3. The watercraft as set forth in claim 1, comprising operator controls for controlling turning of the propulsion units at least when the control system is not switched to first control mode, the control system being arranged such that, when the control system is in the first control mode, the operator controls for controlling turning of the propulsion units are deactivated.

4. The watercraft as set forth in claim 1, comprising an operator control for switching the control system to the first control mode from another operating mode different from the first control mode.

5. The watercraft as set forth in claim 1, comprising an operator control for switching the control system from the first control mode to another operating mode different from the first control mode.

6. The watercraft as set forth in claim 5, wherein, upon receipt of a first input signal from the operator control, the control system switches from the first control mode to another operating mode.

7. The watercraft as set forth in claim 6, wherein, upon receipt of the first input signal from the operator control, the control system is arranged to switch to a manual control mode in which turning of the propulsion units is controlled via operator input.

8. The watercraft as set forth in claim 7, wherein, upon receipt of a second input signal from the operator control, the control system is arranged to switch to an automatic control mode in which turning of the propulsion units is controlled by the control system.

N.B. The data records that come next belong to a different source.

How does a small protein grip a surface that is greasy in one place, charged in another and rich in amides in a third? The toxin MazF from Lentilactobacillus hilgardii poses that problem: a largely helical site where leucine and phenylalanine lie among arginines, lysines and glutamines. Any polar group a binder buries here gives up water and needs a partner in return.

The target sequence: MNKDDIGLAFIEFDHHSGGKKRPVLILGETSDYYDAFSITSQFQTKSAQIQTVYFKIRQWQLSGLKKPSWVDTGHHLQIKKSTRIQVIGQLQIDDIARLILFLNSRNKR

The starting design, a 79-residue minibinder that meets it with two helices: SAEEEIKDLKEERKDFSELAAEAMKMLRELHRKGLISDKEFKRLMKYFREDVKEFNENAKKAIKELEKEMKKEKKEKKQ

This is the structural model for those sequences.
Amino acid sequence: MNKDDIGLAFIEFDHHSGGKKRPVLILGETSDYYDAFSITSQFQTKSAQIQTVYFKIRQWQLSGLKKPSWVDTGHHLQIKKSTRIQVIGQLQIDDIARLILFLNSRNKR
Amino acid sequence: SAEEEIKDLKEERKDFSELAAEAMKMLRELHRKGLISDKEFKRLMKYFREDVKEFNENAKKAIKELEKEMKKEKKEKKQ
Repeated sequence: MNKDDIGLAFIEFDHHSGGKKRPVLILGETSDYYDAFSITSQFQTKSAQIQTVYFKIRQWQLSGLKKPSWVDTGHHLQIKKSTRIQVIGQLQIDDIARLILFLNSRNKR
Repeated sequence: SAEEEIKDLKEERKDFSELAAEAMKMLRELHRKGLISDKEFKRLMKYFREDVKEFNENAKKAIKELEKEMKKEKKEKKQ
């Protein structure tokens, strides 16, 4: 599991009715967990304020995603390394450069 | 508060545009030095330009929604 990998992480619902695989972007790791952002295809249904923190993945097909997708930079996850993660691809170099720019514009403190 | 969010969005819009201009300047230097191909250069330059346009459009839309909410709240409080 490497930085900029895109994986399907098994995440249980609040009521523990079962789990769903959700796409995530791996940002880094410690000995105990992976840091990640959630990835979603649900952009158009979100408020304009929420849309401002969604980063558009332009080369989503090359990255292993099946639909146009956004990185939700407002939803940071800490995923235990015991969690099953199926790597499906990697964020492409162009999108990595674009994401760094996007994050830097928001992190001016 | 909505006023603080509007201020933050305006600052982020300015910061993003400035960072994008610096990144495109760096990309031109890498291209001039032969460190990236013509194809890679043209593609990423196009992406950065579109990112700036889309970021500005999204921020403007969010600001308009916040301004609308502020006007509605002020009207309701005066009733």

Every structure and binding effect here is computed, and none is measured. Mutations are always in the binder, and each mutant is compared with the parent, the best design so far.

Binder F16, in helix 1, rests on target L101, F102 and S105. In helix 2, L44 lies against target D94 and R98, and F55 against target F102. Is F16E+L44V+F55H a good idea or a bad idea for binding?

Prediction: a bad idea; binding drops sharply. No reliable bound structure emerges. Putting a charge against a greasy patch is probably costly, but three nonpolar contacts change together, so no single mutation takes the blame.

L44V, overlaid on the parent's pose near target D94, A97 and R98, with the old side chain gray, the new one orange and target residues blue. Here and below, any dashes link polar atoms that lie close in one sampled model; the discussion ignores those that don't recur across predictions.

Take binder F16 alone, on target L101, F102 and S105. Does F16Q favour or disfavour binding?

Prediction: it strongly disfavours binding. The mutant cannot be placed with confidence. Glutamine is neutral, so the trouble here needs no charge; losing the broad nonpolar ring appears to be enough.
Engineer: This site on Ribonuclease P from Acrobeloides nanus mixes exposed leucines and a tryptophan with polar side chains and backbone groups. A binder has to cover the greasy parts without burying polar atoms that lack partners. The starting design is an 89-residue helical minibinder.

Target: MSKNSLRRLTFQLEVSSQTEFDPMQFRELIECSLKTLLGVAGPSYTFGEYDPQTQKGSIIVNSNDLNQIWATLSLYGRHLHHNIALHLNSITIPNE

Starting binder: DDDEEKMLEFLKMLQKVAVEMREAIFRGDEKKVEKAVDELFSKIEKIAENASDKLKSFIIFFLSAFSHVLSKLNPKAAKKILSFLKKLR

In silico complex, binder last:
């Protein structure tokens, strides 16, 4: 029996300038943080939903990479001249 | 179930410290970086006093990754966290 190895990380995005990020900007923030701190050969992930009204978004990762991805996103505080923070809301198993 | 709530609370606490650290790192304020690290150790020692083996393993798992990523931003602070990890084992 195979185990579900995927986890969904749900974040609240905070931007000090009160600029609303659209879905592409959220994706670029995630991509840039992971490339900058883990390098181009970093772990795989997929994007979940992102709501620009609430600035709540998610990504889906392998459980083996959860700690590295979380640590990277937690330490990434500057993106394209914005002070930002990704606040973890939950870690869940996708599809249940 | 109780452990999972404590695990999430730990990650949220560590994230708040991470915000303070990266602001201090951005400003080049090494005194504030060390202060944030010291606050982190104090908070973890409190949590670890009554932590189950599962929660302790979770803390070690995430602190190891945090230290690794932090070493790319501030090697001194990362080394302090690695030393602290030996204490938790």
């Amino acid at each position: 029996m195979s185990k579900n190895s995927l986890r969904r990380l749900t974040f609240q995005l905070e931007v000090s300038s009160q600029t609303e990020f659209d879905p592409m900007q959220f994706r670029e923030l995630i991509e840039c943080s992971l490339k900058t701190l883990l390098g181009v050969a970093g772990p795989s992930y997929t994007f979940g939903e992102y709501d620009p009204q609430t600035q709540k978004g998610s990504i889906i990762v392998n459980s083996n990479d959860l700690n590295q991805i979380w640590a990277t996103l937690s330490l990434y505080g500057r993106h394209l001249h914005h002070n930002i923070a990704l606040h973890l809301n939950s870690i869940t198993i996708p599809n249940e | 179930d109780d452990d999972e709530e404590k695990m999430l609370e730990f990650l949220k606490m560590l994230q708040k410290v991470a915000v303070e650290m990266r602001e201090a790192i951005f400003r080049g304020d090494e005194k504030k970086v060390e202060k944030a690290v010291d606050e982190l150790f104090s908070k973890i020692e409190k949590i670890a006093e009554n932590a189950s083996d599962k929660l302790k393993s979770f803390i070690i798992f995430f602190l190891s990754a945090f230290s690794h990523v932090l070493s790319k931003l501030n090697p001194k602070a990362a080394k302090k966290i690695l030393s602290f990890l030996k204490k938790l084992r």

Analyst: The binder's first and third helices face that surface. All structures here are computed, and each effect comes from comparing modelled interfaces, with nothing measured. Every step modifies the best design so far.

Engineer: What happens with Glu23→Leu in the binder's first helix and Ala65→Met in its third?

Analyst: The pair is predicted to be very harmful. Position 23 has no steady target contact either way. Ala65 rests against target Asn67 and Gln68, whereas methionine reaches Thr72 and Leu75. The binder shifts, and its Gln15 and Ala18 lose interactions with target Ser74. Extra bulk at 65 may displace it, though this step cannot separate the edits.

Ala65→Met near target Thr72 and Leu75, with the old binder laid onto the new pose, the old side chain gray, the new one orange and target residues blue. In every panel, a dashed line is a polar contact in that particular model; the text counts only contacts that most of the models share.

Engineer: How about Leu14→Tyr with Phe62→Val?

9. The watercraft as set forth in claim 6, wherein, upon receipt of the first input signal from the operator control, the control system is arranged to switch to an automatic control mode in which turning of the propulsion units is controlled by the control system.

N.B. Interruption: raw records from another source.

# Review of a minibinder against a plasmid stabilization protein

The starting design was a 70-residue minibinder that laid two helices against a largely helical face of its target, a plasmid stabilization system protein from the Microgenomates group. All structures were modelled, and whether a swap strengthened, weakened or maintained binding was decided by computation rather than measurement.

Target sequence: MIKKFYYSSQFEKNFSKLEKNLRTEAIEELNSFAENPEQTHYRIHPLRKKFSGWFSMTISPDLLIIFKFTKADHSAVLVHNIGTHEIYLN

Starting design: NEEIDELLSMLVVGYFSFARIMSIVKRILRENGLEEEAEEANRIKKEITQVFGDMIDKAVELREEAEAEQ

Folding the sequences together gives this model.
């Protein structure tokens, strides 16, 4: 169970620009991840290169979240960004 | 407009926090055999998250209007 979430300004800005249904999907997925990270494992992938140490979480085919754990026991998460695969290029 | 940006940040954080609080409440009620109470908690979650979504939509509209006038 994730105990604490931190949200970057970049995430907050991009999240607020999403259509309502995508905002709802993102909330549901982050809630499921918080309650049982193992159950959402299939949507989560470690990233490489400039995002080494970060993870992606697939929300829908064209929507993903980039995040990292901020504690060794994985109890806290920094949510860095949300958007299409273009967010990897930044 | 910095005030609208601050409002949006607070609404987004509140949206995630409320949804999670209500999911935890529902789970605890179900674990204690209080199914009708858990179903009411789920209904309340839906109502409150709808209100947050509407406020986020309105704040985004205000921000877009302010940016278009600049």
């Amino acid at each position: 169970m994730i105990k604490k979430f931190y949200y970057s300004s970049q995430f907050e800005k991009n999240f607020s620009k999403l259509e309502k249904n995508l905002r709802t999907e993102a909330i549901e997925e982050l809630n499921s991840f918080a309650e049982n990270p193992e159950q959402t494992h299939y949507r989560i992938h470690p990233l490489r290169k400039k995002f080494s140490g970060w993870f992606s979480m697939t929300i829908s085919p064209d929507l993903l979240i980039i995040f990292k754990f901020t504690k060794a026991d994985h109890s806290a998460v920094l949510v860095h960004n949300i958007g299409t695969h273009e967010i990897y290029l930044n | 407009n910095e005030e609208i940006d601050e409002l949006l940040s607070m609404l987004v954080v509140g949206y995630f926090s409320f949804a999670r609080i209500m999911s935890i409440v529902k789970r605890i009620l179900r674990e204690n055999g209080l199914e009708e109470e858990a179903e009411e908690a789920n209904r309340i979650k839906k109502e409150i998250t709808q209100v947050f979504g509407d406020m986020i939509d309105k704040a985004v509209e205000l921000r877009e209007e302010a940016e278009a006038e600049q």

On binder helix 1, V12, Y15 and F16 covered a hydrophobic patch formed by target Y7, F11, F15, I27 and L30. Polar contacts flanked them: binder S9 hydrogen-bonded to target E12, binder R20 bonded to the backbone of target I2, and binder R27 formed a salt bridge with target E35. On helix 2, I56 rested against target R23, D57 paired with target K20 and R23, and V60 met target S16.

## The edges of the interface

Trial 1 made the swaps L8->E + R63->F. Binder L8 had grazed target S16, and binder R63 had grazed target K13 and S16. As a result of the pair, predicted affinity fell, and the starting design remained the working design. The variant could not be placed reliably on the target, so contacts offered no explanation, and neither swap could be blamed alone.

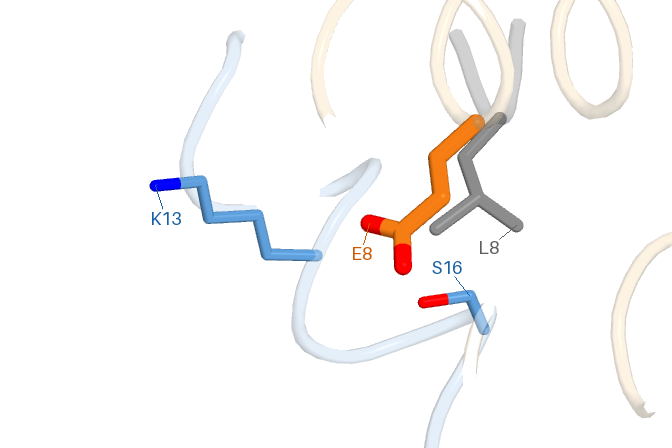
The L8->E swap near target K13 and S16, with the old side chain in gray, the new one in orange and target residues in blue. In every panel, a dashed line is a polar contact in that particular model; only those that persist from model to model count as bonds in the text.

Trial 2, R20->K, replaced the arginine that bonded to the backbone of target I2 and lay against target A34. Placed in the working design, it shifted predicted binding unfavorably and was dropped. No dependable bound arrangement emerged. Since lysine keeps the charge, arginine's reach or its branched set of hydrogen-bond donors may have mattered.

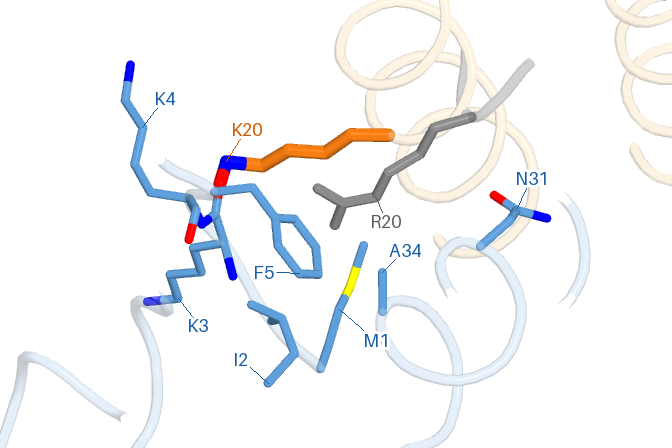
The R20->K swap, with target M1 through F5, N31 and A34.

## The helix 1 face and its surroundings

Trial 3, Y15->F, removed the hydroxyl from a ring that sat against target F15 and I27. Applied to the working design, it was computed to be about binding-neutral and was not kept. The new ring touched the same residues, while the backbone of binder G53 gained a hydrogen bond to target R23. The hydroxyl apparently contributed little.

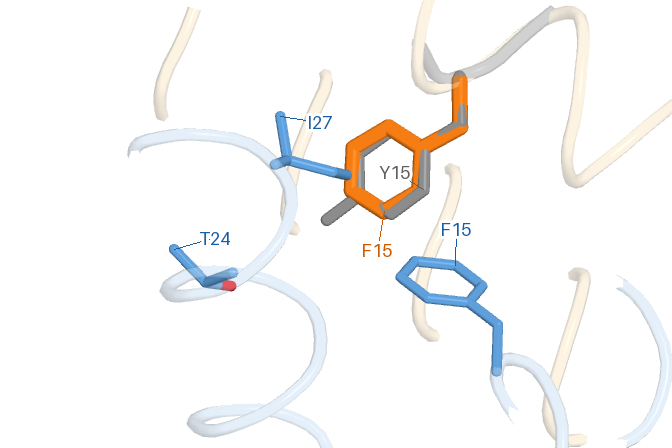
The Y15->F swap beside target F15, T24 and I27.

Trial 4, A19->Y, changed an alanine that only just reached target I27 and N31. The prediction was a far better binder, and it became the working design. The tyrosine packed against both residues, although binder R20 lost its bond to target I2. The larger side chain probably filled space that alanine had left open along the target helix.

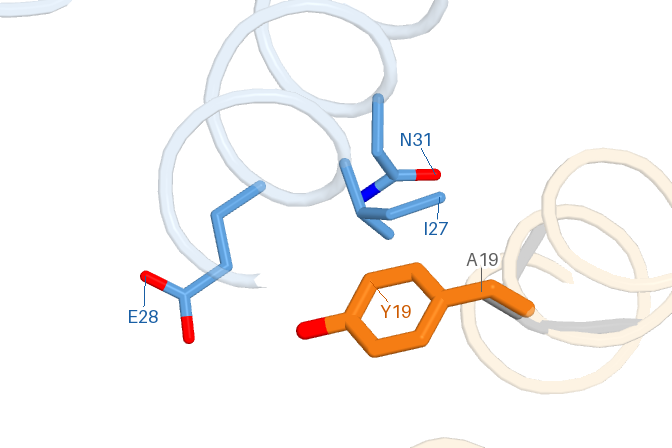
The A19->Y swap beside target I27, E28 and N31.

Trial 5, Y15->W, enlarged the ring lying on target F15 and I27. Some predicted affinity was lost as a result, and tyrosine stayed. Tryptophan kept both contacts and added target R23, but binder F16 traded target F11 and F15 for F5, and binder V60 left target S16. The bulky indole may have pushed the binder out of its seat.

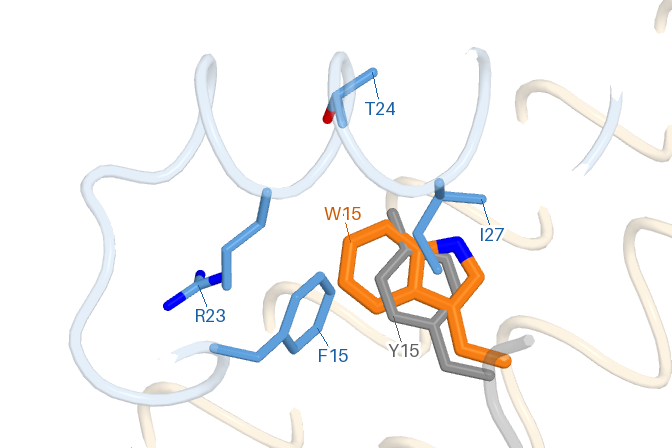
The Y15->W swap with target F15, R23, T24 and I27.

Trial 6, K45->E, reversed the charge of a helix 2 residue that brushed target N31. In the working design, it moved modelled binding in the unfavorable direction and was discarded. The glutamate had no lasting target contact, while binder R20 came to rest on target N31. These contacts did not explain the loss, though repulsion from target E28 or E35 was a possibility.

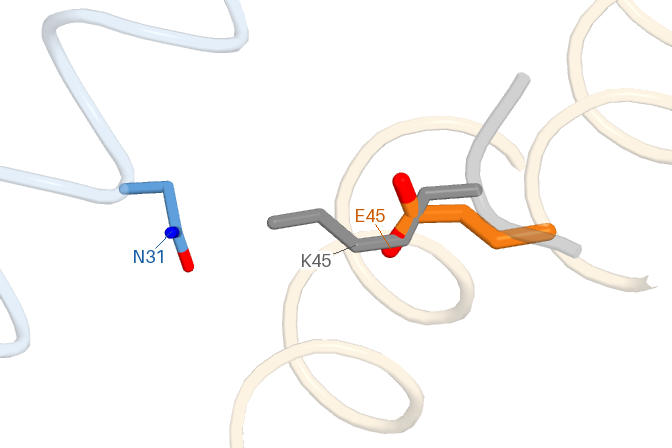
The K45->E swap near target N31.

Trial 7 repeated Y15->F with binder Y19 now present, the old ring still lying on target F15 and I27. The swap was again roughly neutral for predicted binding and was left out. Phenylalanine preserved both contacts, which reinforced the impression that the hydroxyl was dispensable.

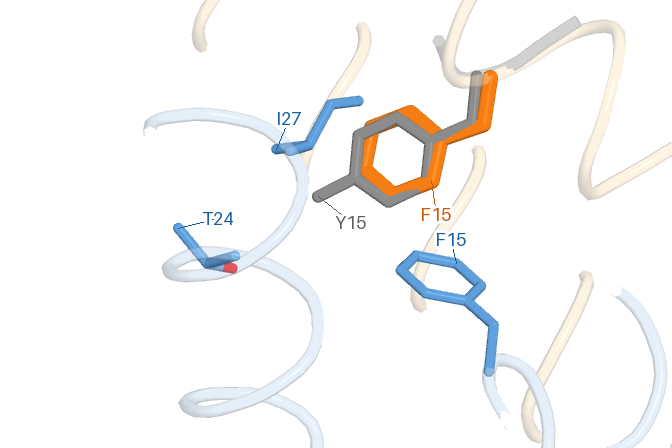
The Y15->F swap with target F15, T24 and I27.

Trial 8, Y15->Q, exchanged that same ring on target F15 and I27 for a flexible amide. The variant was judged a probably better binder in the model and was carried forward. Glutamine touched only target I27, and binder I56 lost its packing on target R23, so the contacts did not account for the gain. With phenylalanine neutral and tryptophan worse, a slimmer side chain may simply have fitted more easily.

10. The watercraft as set forth in claim 1, wherein turning of the propulsion units is limited to about ±5° from the longitudinal centerline of the watercraft when the control system is in the first control mode.

11. The watercraft as set forth in claim 1, comprising a power control arrangement permitting independent operator control of propulsion unit power.

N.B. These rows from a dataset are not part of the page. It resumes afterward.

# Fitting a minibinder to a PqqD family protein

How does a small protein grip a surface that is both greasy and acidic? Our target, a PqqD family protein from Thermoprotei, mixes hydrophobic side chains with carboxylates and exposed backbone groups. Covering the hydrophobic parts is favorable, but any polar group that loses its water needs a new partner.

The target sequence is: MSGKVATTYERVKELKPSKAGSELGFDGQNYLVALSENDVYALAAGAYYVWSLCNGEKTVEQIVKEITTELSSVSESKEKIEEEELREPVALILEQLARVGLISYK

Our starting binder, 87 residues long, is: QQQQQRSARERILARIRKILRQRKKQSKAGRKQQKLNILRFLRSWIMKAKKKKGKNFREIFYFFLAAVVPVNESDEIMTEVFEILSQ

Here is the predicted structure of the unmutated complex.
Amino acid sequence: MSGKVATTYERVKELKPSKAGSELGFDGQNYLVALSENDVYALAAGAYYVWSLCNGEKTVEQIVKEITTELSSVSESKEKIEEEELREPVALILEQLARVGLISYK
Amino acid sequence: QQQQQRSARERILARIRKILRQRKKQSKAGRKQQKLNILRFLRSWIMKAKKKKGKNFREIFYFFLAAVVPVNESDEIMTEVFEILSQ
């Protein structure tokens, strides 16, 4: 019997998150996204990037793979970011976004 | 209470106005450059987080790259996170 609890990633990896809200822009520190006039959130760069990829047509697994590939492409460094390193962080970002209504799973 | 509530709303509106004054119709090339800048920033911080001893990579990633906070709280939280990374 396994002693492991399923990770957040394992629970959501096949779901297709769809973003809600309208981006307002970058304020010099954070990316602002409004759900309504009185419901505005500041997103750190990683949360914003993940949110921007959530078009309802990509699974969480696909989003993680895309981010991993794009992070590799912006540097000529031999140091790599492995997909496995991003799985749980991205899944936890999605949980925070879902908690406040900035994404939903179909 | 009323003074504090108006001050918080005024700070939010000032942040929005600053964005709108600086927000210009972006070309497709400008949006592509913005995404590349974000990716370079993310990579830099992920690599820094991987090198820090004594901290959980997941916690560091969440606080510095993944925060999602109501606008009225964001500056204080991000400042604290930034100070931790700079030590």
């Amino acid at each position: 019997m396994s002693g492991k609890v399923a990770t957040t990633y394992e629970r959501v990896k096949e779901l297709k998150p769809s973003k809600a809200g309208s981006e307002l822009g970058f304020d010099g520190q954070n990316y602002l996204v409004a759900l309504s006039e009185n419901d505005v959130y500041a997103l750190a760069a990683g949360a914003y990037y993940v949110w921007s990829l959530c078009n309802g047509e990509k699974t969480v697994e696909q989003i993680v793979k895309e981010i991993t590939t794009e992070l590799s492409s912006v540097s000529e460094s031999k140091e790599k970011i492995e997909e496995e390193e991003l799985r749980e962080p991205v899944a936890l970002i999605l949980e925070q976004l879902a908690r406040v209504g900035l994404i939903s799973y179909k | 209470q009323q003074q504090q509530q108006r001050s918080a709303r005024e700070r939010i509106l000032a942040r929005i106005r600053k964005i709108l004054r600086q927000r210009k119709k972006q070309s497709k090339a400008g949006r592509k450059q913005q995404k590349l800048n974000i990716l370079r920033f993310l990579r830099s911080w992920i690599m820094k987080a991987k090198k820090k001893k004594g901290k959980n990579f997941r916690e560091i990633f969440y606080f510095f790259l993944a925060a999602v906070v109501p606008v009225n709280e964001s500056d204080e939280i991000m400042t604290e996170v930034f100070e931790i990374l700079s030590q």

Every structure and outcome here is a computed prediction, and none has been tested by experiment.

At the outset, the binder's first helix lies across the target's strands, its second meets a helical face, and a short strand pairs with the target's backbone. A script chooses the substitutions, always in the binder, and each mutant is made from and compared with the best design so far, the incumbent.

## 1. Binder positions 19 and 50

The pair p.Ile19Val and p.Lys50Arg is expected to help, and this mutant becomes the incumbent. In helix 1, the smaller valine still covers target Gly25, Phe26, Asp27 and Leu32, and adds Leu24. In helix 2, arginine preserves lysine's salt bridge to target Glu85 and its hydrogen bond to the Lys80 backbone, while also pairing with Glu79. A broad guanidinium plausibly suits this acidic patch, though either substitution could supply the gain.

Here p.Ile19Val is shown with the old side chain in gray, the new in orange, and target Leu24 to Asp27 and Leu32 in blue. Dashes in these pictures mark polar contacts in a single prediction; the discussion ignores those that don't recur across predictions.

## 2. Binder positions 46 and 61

12. The watercraft as set forth in claim 1, wherein, when the control system is in the first control mode, the control system prevents operator control of the propulsion unit power.

13. A control system for a watercraft, the watercraft comprising at least two, independently turnable propulsion units carried by a hull of the watercraft, the control system comprising a program fixed on a medium, the program being arranged to operate the propulsion units in a first control mode so that turning of two of the propulsion units is limited to turning through less than an entire range of motion of the two propulsion units, in equal amounts, and in opposite directions relative to a longitudinal centerline of the watercraft.

14. A method of operating a watercraft, the watercraft comprising at least two, independently turnable propulsion units carried by a hull of the watercraft, comprising:

operating the watercraft in a first control mode in which turning of two of the propulsion units is limited to turning through less than an entire range of motion of the two propulsion units, in equal amounts, and in opposite directions relative to a longitudinal centerline of the watercraft; and

operating the watercraft in a second control mode different from the first control mode.

15. The method as set forth in claim 14, comprising operating the watercraft by operator input in the second control mode.

16. The method as set forth in claim 15, comprising deactivating at least one operator control when operating the watercraft in the first control mode.

17. The method as set forth in claim 14, comprising operating the watercraft automatically under control of the control system in the second control mode.

18. The method as set forth in claim 14, comprising switching between operation of the watercraft in the first and second modes upon receipt of an input signal.

19. The method as set forth in claim 14, comprising changing turning of the propulsion units using operator controls during operation in the first control mode.

20. The method as set forth in claim 14, comprising preventing changing of turning of the propulsion units using operator controls during operation in the first control mode.